Que croire à la fin, les extatiques effusions de nos admirateurs et amoureux du dehors ou ces tristes réalités devenues notre pain quotidien ?
Selon le Huffington Post, tentaculaire journal d’informations gratuit publié seulement sur Internet, le Liban est un de ces neuf paradis sur terre qu’il faut absolument avoir vus avant de mourir. Vanté pour sa nature, son climat, sa gastronomie, sa vie nocturne et l’exceptionnelle vitalité de son peuple, il vient d’être classé sixième de la liste, derrière Bora Bora, le Danemark, l’Italie, l’Écosse et la Grèce.

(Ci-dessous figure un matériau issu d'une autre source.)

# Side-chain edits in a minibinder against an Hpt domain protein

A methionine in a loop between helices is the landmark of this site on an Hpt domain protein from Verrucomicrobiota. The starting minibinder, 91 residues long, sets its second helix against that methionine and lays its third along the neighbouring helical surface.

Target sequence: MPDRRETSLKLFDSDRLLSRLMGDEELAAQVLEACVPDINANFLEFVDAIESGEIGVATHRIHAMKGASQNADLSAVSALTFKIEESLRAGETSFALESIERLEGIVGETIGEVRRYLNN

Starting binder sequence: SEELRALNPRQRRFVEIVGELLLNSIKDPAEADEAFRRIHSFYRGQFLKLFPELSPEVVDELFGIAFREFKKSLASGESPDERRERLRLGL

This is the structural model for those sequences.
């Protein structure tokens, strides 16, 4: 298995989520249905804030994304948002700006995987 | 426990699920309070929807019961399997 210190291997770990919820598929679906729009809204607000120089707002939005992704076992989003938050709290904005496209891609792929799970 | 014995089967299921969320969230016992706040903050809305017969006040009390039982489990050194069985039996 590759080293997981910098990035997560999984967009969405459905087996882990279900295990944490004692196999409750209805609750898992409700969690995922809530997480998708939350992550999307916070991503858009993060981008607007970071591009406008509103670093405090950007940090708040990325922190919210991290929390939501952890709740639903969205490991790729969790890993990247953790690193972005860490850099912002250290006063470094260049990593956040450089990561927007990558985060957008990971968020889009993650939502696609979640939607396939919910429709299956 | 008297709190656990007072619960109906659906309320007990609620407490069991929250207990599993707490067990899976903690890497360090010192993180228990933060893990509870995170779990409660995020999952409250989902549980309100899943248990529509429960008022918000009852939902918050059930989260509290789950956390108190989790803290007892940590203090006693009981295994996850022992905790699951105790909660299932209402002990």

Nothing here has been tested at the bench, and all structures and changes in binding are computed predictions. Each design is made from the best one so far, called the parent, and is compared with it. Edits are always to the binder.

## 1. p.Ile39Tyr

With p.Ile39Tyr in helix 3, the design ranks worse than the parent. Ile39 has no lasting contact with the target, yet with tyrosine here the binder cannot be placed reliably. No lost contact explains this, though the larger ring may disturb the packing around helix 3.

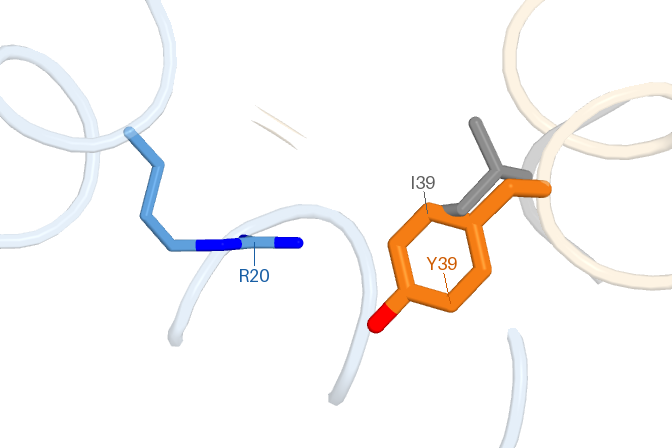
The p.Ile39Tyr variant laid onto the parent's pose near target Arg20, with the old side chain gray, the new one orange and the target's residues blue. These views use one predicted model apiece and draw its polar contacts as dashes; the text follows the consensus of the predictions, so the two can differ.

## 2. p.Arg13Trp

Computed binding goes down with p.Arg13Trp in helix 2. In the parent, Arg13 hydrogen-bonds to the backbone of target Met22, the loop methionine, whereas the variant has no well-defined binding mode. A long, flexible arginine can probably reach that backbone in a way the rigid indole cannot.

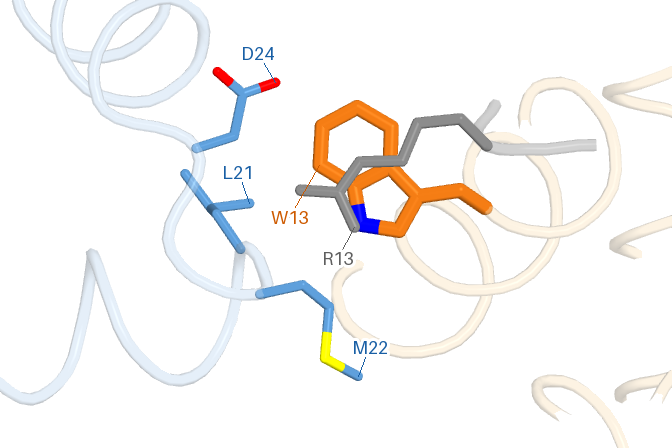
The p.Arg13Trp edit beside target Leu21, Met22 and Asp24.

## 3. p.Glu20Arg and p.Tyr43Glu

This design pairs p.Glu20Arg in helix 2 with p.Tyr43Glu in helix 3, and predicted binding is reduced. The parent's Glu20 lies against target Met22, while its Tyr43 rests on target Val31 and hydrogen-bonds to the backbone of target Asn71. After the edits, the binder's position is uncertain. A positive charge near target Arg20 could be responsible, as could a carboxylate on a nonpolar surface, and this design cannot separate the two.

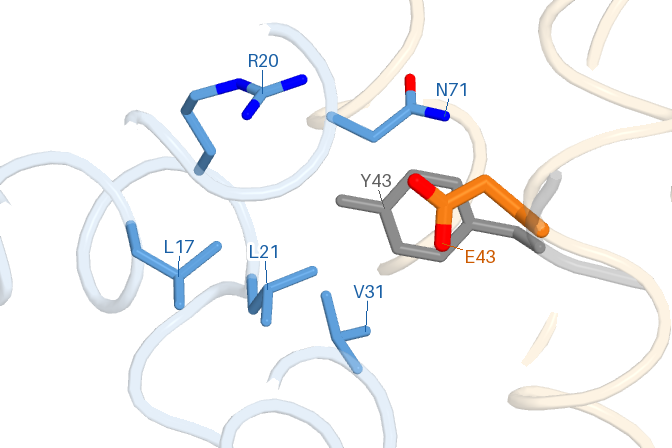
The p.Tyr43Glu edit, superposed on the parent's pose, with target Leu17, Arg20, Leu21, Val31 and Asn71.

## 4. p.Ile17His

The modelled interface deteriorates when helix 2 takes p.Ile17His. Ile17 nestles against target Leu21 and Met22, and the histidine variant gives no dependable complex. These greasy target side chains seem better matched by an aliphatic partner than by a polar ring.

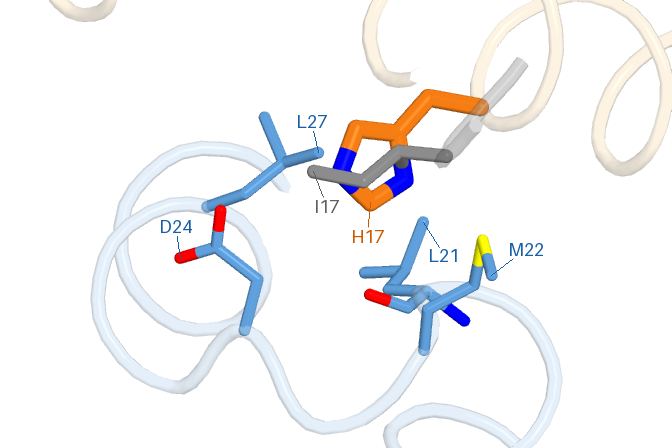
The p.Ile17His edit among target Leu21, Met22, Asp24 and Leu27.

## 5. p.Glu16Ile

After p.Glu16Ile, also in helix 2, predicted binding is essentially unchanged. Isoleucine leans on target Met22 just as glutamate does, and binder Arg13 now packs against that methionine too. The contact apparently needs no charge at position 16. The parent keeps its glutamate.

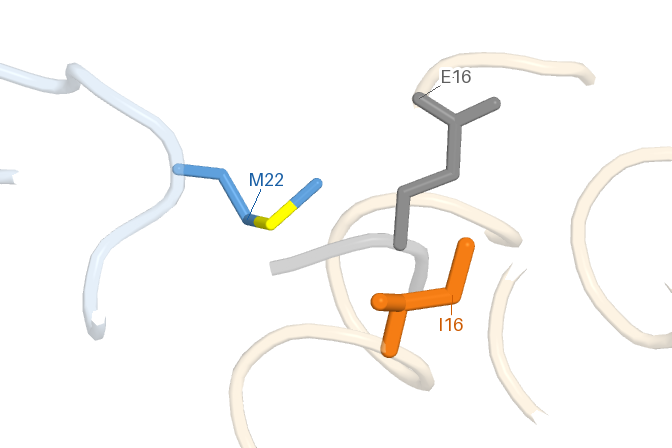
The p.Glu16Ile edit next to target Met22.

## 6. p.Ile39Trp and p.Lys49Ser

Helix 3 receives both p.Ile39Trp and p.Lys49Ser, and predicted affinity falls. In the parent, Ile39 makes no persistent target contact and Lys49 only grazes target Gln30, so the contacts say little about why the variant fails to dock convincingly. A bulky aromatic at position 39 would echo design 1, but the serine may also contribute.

Une bonne nouvelle n’arrivant jamais seule, ce sont cette fois trois firmes internationales de conseil en matière d’acquisition et d’aménagement de biens fonciers, Savill, Candy& Candy et Deutsche Assett & Wealth qui, d’un même élan, recommandent chaudement Beyrouth, plutôt que New York, Londres ou Hong Kong, aux investisseurs animés (tout de même!) d’une pointe d’audace. Voilà qui devrait ravir aussi bien les milieux d’affaires que l’industrie du tourisme. Durant la première moitié de 2014 en effet, on a vu baisser de 42 % le remplissage des hôtels de luxe ; et si les réservations pour les prochains mois vont plutôt bon train, reste, dans la conscience collective, la superstitieuse hantise d’une de ces secousses imprévues venant trop souvent pourrir une saison estivale qui s’annonçait prometteuse.
Voilà qui nous amène, vite fait, aux mornes réalités du quotidien, au côté arrière-cour de l’eden libanais. En fait de touristes, nous hébergeons tant mal que bien un million de réfugiés syriens, soit un quart de la population libanaise : chiffre tellement hallucinant qu’on en viendrait presque à oublier le demi-million de Palestiniens vivant dans les camps ; chiffre affolant, la modicité des subsides internationaux alloués au Liban pour l’aider à supporter ce fardeau se traduisant, entre autres effets pervers, par une hausse dramatique de la criminalité.
Pour ce qui est des opportunités d’affaires, dans le secteur immobilier par exemple, elles sonnent un peu creux à l’oreille du Libanais moyen poussé vers le seuil de pauvreté, et plus particulièrement des dizaines de milliers de familles entrées en révolte contre une loi sur les loyers qu’a votée, sans grande préparation, un Parlement irresponsable : un Parlement incapable d’élire un président de la République ; un Parlement prodigue en fausses promesses aux syndicats et butant piteusement maintenant sur la question de la grille des salaires. Berceau de l’alphabet, le Liban d’aujourd’hui est un pays où seul un tortueux compromis, réalisé au finish entre l’Éducation et les enseignants en grève, va permettre aux lycéens de passer les épreuves du brevet d’études.
Oasis de culture, le Liban, par les soins d’une classe politique souvent indigne, patauge aujourd’hui dans une culture de défi – armé, à l’occasion – d’outrance, de démagogie, de mensonge, de clientélisme, de corruption : le pire étant encore la banalisation de tant de plaies béantes. Tout cela, nos aventureux hôtes de l’été ne le trouveront heureusement pas dans les prospectus touristiques.